**Exercise description**
Once the line with "S50Y beside target" is found in the data, output it and each following line exactly, up to and including the line with "S106D with target", and nothing before or after.

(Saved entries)
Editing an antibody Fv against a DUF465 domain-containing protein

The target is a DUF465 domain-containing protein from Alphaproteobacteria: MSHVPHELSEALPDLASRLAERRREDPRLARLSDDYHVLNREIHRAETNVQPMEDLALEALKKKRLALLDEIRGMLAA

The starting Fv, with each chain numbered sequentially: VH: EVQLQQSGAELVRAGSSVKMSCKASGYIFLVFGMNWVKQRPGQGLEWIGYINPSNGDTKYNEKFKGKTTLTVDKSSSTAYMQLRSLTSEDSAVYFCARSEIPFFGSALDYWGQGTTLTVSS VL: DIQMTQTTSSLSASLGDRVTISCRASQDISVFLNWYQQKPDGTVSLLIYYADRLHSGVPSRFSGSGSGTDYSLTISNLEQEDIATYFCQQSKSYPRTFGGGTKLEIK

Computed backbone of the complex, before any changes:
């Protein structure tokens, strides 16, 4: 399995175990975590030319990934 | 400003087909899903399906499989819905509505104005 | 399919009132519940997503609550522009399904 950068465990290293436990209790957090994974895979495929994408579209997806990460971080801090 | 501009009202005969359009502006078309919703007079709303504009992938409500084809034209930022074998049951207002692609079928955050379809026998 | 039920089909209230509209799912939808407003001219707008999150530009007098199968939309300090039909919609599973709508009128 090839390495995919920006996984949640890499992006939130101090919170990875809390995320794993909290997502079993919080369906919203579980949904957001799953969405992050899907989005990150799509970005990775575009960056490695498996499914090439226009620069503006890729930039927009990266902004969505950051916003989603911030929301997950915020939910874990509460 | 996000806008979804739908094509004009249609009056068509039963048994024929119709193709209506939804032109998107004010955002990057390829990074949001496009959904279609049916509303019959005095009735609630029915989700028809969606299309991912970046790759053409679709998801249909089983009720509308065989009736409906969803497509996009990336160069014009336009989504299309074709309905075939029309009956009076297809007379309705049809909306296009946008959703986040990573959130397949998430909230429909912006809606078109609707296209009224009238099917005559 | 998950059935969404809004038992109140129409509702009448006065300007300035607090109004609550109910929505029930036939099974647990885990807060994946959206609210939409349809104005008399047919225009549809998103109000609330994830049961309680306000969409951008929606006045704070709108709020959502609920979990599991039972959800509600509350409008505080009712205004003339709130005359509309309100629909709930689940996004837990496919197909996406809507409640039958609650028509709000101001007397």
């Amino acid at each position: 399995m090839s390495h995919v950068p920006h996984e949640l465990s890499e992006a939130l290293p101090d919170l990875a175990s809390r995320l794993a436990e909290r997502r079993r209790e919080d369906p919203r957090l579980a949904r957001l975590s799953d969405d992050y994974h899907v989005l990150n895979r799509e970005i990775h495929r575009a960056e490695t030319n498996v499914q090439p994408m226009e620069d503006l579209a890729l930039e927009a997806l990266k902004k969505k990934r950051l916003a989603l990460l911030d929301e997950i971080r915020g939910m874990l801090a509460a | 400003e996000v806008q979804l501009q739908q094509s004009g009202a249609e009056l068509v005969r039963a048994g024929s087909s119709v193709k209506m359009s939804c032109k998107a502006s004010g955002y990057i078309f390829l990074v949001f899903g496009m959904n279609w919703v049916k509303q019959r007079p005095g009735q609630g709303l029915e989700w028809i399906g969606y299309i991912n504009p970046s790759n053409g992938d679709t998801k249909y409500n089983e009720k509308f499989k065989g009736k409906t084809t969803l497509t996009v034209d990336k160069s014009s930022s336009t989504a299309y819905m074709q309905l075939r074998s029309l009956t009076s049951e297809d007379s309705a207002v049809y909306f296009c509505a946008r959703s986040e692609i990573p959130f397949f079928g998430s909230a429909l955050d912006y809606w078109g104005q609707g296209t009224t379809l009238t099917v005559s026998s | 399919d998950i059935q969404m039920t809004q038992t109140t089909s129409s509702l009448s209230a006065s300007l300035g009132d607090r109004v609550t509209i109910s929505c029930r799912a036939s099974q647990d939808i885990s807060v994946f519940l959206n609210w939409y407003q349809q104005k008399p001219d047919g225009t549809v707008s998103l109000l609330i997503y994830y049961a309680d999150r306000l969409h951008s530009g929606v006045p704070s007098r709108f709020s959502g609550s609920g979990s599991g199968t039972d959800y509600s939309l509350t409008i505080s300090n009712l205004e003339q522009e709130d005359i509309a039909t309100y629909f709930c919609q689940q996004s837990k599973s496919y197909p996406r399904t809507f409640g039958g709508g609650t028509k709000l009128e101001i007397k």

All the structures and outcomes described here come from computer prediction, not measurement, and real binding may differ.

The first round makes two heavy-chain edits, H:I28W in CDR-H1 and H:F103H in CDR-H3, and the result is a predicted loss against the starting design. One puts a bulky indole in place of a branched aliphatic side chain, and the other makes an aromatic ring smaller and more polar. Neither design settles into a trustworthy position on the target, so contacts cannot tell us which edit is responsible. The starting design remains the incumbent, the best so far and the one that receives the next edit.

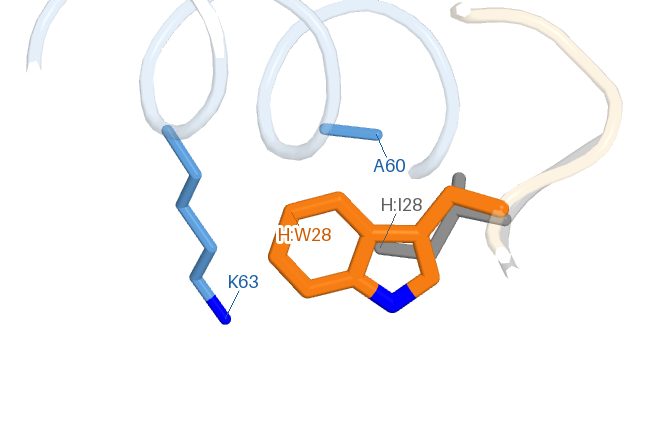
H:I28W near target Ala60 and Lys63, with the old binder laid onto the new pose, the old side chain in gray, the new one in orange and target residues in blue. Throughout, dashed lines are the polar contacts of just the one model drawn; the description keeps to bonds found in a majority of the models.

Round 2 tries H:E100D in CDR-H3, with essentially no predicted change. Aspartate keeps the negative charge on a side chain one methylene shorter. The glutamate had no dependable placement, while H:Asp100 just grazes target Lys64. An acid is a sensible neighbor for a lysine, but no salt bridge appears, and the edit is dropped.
==
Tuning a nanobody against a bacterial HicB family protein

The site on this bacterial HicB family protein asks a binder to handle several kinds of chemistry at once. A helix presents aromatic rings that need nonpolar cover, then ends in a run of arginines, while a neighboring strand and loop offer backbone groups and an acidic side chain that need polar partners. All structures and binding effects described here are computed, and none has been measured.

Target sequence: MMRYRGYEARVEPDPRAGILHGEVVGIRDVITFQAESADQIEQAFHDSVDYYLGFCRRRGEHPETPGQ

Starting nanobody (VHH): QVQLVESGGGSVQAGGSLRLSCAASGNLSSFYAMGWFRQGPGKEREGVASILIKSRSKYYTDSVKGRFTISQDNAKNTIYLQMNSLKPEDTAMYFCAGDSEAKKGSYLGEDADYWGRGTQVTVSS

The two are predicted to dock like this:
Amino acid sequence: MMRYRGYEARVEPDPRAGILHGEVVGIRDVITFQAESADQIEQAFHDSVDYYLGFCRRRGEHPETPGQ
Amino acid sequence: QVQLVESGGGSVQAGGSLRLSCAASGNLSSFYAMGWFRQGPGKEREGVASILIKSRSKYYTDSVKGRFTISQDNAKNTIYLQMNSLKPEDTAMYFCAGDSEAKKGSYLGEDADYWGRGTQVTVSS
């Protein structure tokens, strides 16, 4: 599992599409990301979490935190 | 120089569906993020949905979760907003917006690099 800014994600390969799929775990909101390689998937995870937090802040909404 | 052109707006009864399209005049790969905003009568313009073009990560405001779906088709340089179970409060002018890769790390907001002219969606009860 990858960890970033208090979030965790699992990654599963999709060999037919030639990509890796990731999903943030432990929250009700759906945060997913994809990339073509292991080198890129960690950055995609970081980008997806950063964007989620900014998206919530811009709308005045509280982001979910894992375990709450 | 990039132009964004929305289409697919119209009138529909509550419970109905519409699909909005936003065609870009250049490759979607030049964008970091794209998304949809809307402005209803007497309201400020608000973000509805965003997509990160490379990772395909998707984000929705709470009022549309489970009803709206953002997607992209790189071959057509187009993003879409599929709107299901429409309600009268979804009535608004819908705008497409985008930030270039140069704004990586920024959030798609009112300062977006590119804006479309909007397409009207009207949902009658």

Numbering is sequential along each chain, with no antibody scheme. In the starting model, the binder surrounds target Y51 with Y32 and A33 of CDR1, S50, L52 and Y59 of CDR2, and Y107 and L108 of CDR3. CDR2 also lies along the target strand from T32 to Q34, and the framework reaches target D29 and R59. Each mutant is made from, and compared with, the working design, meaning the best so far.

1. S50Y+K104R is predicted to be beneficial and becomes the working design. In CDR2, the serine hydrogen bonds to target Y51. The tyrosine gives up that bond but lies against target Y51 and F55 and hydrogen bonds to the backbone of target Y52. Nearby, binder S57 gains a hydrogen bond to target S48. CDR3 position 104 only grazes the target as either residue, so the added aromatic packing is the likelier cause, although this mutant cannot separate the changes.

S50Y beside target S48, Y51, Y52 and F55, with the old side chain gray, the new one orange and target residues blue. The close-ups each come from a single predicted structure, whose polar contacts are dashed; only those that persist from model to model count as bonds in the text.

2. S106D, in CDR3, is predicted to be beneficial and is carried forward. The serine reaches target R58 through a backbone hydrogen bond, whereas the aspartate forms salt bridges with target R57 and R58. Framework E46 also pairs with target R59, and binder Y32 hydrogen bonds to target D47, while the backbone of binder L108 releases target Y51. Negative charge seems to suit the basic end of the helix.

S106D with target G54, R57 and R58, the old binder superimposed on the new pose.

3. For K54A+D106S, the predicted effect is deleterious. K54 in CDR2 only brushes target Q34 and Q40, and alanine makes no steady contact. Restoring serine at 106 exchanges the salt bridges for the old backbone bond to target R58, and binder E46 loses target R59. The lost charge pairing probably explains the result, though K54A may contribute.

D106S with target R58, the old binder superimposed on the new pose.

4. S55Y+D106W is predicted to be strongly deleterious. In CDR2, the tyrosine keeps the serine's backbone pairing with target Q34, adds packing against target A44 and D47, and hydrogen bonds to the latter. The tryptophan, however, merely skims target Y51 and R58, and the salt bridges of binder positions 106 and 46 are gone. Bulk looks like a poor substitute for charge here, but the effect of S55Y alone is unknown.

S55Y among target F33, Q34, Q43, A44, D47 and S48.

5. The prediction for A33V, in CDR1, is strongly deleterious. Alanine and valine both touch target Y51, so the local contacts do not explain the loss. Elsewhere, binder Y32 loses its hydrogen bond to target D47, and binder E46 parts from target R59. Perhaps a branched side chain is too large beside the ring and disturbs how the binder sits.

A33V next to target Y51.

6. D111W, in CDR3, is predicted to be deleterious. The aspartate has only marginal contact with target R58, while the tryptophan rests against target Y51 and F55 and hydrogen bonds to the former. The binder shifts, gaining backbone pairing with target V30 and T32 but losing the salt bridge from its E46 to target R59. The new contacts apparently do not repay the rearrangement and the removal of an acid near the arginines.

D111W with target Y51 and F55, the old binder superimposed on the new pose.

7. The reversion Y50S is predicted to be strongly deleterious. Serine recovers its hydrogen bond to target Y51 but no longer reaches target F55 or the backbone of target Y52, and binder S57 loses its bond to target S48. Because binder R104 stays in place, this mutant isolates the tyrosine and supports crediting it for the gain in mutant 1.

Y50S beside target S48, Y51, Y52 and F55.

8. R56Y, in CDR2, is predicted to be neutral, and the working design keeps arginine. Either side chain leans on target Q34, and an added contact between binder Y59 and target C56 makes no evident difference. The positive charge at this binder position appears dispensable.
--
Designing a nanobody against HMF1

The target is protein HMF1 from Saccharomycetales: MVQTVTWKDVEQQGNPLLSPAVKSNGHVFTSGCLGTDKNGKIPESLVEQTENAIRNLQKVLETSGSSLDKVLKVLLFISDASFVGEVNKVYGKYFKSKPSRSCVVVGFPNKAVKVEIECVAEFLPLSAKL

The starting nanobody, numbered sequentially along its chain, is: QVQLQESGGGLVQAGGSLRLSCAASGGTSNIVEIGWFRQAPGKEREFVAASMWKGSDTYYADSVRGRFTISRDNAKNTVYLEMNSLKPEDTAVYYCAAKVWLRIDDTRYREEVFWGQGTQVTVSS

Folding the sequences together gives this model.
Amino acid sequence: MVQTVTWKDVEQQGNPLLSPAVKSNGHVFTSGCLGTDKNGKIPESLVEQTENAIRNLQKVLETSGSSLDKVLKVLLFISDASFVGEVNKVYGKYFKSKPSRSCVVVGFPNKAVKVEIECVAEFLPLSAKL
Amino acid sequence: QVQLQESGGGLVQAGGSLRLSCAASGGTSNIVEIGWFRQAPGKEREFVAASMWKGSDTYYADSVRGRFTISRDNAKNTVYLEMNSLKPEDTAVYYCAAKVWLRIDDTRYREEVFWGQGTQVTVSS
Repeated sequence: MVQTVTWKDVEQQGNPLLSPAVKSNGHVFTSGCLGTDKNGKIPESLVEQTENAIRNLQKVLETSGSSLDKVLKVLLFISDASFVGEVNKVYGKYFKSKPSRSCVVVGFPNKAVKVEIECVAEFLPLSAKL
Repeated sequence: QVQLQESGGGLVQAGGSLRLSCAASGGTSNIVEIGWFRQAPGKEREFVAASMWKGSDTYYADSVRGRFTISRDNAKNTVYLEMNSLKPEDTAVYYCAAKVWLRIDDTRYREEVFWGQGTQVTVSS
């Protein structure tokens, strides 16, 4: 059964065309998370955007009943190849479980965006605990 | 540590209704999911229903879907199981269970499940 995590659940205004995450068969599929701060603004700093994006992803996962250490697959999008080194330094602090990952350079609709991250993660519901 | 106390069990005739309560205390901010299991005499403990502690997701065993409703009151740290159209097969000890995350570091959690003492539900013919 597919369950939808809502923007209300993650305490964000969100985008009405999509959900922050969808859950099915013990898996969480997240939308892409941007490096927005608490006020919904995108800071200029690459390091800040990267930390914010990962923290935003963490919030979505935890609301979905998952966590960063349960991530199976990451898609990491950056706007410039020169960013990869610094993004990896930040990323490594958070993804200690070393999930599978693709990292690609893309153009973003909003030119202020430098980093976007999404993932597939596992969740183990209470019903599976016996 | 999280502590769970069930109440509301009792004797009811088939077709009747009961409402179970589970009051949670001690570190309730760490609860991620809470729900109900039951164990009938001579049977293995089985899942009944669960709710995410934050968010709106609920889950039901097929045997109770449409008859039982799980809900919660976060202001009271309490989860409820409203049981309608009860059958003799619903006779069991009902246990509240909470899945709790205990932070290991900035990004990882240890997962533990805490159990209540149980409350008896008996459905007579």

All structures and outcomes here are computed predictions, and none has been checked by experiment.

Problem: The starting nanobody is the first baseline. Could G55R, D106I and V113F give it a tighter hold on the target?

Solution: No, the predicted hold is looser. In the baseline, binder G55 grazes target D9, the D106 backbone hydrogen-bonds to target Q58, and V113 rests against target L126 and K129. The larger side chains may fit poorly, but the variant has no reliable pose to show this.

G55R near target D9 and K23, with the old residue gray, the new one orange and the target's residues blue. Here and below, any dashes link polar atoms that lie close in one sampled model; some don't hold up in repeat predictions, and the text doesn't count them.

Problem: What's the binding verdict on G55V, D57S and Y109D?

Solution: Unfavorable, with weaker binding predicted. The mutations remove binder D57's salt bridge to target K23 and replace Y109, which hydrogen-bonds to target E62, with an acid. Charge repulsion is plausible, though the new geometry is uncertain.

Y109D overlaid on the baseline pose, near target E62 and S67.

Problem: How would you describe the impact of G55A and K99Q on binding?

**Solved problem**
S50Y beside target S48, Y51, Y52 and F55, with the old side chain gray, the new one orange and target residues blue. The close-ups each come from a single predicted structure, whose polar contacts are dashed; only those that persist from model to model count as bonds in the text.

2. S106D, in CDR3, is predicted to be beneficial and is carried forward. The serine reaches target R58 through a backbone hydrogen bond, whereas the aspartate forms salt bridges with target R57 and R58. Framework E46 also pairs with target R59, and binder Y32 hydrogen bonds to target D47, while the backbone of binder L108 releases target Y51. Negative charge seems to suit the basic end of the helix.

S106D with target G54, R57 and R58, the old binder superimposed on the new pose.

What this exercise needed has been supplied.